By the time I finally caved and bought a bottle of Ambre Dore, I'd been searching for the near perfect amber for several months. Ambre Dore comes nearer to that near than anything else I've gotten my hands on. After its wonderfully rich opening, it settles down into a slight variation on the wonderful Ambre Precieux, with touches of resins and vanilla, a fairly old fashioned take on the classic amber fragrance, which is the kind of thing I like. Ambre Russe has this quality, to some degree, though it perks things up with apple. Lutens' Ambre Sultan, despite all the herbs, is pretty old fashioned. Still, Sultan is too much of a skin scent for me; Russe is wonderful in almost every way, and I can't tell you in just which way it isn't quite as wonderful as I'd like it to be. I like some amount of oomph in an amber, and some of my favorites, much as I love them, get a little too powdery a little too quickly. When they don't get powdery, they start to smell less like amber. Even once it mellows considerably, an hour or so in, Ambre Dore has that kind of weird, edgy quality it showed in the opening. It dries down as satisfyingly as it starts out, and for me it's amber bliss.
Even more than the amber, I love the oud, which has surprised me. Oud is so over-exploited now that I cringe at the sound of the word. Everyone has a wonderful new oud, which smells no more or less wonderful than the last. Oud seems to have finally given niche perfumery the excuse it was apparently looking for to boost its prices laughably high. It was a real dilemma: how do you package perfume in the same old bottle but charge more? Oud answered the question, however insipidly. You import "costly" oud "essences" from the East. We are now in the Baroque Oud period, where niche lines release their second, third, and even fourth oud fragrances. Their last oud smelled like every other, but they convince someone (if not me) that they have something new to say with the material, which is invariably synthetically composed, no matter the claims of faraway and hard to reach origins.

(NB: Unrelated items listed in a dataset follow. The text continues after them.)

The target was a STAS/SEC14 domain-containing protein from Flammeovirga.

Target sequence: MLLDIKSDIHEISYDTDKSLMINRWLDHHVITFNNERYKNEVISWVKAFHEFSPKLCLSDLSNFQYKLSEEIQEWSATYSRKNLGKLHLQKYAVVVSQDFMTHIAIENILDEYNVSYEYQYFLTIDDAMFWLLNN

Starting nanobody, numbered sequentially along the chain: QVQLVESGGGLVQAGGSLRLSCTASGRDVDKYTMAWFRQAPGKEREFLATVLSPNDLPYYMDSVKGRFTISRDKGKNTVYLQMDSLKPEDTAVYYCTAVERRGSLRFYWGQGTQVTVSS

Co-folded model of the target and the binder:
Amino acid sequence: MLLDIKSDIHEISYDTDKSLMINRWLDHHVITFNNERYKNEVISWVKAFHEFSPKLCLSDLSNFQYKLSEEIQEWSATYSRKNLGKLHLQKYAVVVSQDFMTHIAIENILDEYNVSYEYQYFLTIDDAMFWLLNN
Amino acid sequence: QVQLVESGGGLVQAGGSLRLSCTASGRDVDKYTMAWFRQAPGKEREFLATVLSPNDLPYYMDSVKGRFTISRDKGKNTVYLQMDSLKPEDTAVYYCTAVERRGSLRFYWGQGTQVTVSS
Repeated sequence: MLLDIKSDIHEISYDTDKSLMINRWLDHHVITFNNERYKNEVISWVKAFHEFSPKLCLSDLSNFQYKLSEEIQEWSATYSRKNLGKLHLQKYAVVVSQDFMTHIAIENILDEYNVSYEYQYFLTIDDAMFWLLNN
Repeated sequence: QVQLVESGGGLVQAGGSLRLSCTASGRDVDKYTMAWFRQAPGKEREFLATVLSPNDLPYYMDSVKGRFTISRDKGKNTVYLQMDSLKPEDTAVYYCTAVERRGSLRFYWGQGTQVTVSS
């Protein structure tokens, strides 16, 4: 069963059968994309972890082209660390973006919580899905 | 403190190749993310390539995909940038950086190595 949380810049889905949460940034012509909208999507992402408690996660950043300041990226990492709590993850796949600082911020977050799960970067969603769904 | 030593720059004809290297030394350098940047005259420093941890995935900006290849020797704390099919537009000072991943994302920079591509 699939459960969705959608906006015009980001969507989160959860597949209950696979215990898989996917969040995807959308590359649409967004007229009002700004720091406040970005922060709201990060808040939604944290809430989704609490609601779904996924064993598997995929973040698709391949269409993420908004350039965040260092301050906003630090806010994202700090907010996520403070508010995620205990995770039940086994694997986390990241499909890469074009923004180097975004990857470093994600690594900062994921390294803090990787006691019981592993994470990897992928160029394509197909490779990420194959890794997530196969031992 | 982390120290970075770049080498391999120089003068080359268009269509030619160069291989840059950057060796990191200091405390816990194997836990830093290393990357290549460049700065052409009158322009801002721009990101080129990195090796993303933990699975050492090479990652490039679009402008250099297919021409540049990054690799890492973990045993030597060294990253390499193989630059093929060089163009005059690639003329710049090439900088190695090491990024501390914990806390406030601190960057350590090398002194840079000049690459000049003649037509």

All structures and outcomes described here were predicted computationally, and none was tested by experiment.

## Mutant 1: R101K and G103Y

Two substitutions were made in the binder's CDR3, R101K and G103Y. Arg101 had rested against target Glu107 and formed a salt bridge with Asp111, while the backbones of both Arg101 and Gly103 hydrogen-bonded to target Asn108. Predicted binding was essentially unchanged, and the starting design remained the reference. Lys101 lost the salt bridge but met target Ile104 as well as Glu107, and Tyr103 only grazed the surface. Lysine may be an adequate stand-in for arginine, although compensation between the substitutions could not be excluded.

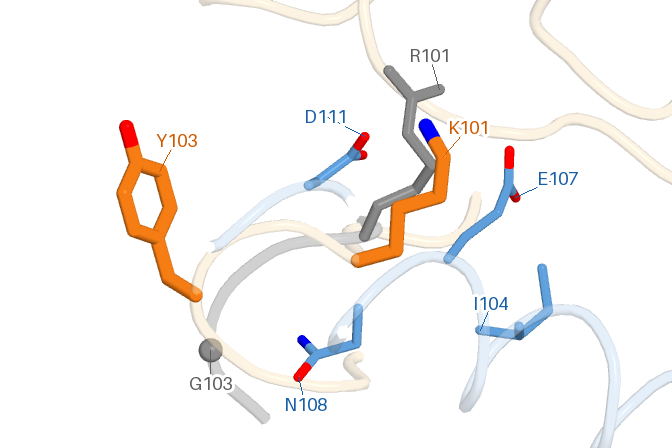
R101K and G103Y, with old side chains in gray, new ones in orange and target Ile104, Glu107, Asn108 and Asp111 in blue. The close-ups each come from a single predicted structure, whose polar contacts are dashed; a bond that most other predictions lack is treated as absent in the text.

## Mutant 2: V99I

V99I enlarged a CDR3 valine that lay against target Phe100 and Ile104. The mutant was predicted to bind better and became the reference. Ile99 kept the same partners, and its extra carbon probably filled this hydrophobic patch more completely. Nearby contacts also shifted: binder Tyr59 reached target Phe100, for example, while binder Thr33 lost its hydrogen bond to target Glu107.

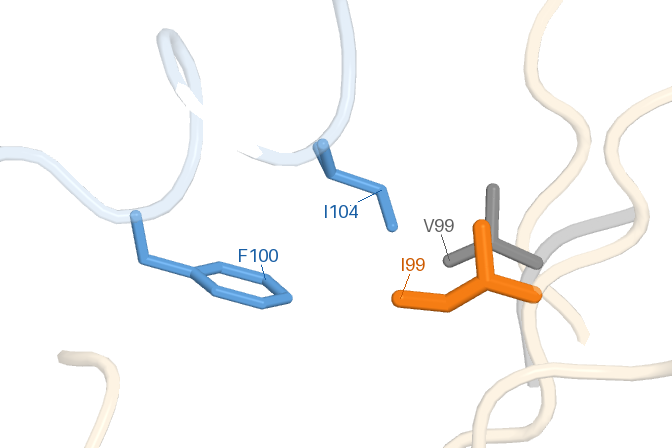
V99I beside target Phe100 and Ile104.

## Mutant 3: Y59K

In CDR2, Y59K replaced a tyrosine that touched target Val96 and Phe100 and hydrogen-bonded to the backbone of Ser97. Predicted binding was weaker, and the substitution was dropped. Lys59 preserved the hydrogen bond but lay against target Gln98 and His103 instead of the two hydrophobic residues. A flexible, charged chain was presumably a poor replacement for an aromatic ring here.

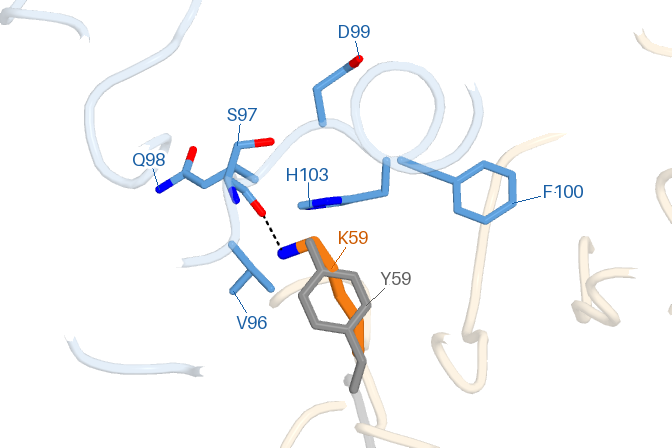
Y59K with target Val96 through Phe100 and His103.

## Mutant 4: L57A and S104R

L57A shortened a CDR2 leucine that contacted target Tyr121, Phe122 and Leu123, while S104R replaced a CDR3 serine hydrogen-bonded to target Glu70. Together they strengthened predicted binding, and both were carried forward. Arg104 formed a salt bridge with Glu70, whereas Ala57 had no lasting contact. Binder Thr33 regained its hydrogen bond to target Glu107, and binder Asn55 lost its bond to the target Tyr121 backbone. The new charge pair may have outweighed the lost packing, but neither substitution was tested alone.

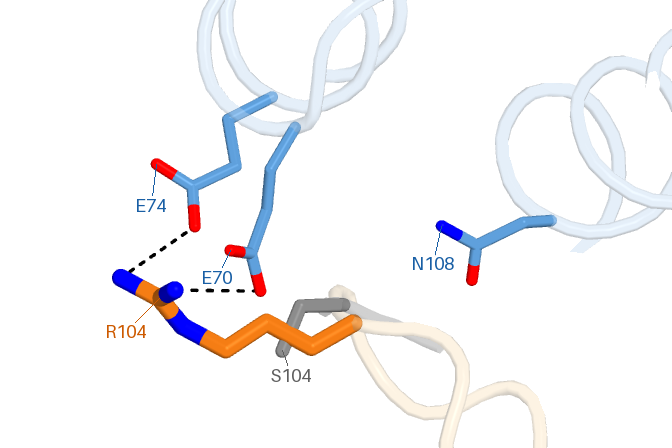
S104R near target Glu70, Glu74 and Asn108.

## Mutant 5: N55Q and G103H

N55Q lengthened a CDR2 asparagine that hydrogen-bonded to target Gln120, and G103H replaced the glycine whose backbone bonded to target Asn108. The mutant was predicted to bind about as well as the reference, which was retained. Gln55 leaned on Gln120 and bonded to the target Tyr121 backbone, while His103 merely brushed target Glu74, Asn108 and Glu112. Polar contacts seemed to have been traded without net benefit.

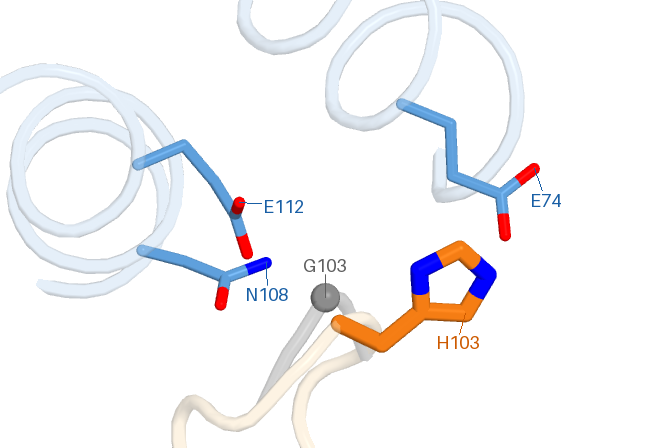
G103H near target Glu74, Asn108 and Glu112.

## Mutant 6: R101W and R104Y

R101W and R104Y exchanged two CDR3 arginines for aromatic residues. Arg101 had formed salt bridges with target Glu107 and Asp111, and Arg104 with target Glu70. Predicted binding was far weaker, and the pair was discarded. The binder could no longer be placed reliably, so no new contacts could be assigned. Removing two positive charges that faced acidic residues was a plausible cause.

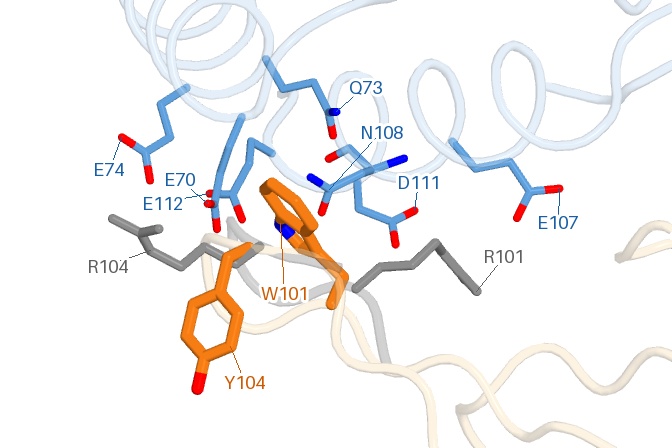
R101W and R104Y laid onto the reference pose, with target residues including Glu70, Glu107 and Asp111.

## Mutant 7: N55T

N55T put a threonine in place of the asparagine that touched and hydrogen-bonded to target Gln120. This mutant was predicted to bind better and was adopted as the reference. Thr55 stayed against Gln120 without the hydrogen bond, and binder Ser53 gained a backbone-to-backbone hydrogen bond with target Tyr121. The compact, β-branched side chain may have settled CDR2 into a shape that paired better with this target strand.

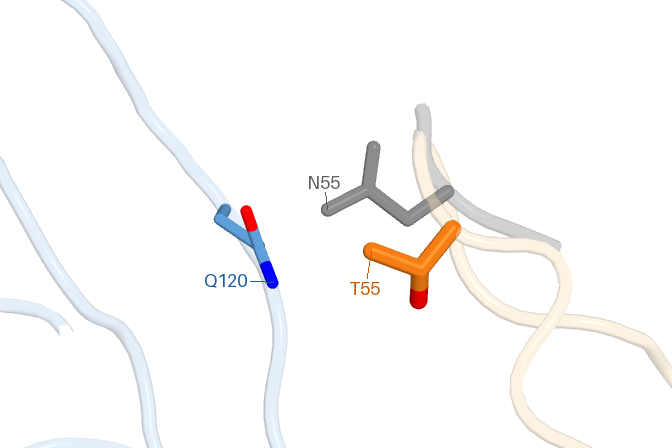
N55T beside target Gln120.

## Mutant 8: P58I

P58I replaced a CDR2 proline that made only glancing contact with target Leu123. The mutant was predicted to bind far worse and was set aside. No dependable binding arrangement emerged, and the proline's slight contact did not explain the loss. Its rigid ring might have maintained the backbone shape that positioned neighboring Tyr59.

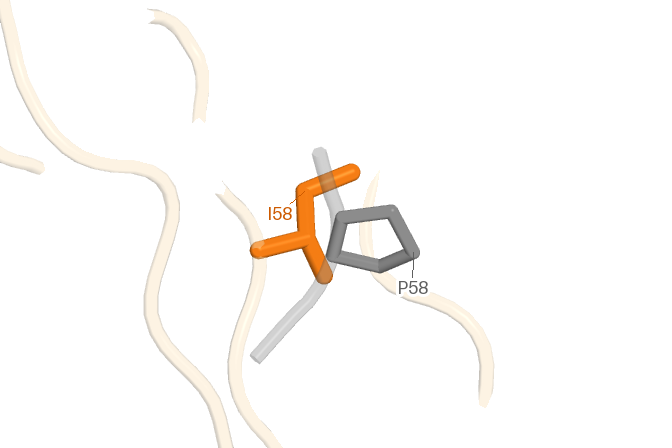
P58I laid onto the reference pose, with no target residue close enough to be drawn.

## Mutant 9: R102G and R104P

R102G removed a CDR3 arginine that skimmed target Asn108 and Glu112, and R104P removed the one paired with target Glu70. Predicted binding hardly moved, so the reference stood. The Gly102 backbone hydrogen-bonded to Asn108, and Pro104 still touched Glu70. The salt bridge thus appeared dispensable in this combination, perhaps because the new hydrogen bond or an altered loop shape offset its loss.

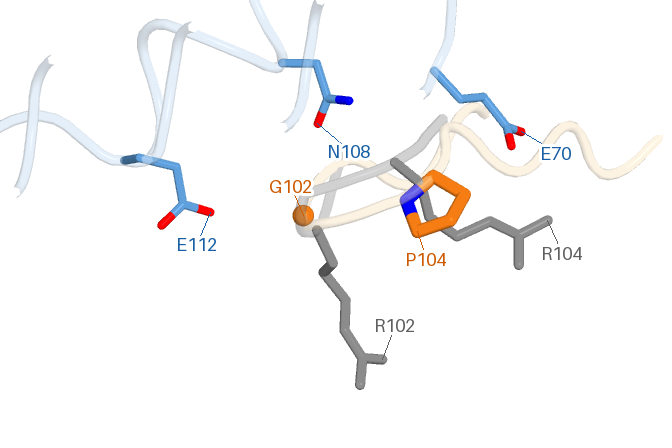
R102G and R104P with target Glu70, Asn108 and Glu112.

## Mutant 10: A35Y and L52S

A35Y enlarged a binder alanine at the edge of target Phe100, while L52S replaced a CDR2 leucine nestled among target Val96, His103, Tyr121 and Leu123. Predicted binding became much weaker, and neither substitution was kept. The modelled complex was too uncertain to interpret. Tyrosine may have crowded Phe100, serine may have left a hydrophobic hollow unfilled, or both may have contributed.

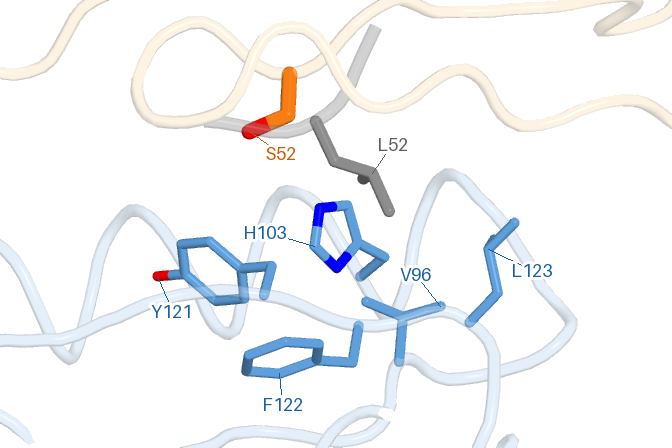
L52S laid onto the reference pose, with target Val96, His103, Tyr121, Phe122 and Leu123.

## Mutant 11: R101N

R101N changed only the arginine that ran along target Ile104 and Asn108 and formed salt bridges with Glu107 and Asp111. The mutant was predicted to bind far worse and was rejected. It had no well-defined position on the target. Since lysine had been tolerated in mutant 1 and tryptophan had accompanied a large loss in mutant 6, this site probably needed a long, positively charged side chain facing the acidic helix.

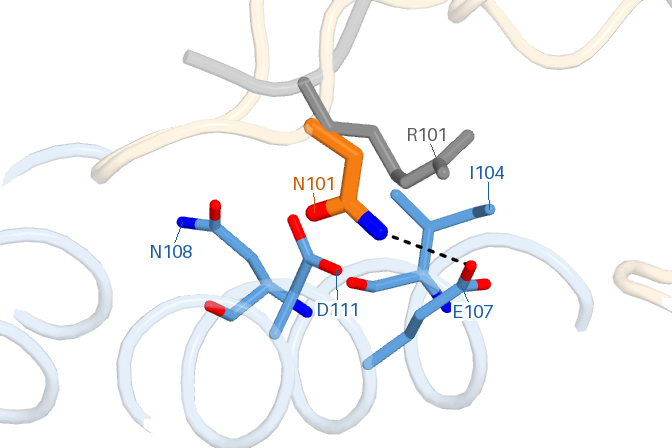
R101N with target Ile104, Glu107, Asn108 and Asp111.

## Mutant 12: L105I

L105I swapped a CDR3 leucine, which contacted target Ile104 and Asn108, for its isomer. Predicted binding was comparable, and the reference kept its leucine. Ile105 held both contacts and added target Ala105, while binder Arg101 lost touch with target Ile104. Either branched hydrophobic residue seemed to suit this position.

Nothing is hard to reach anymore, but oud convinces us that state of covet versus lack still thrives, right under our noses.
Ambre Dore is an oud fragrance which doesn't scream oud. No mistake, you smell the oud in it, but it's incorporated as a supporting player - perhaps because Soir d'Orient came out at a time when oud wasn't something to write, let alone leave, home about. Ambre Dore used oud with the kind of subtlety that no modern oud release can really afford to, and wins me over for that. It's a pretty exceptional scent.
If anyone else has favorite ambers I'd love to know.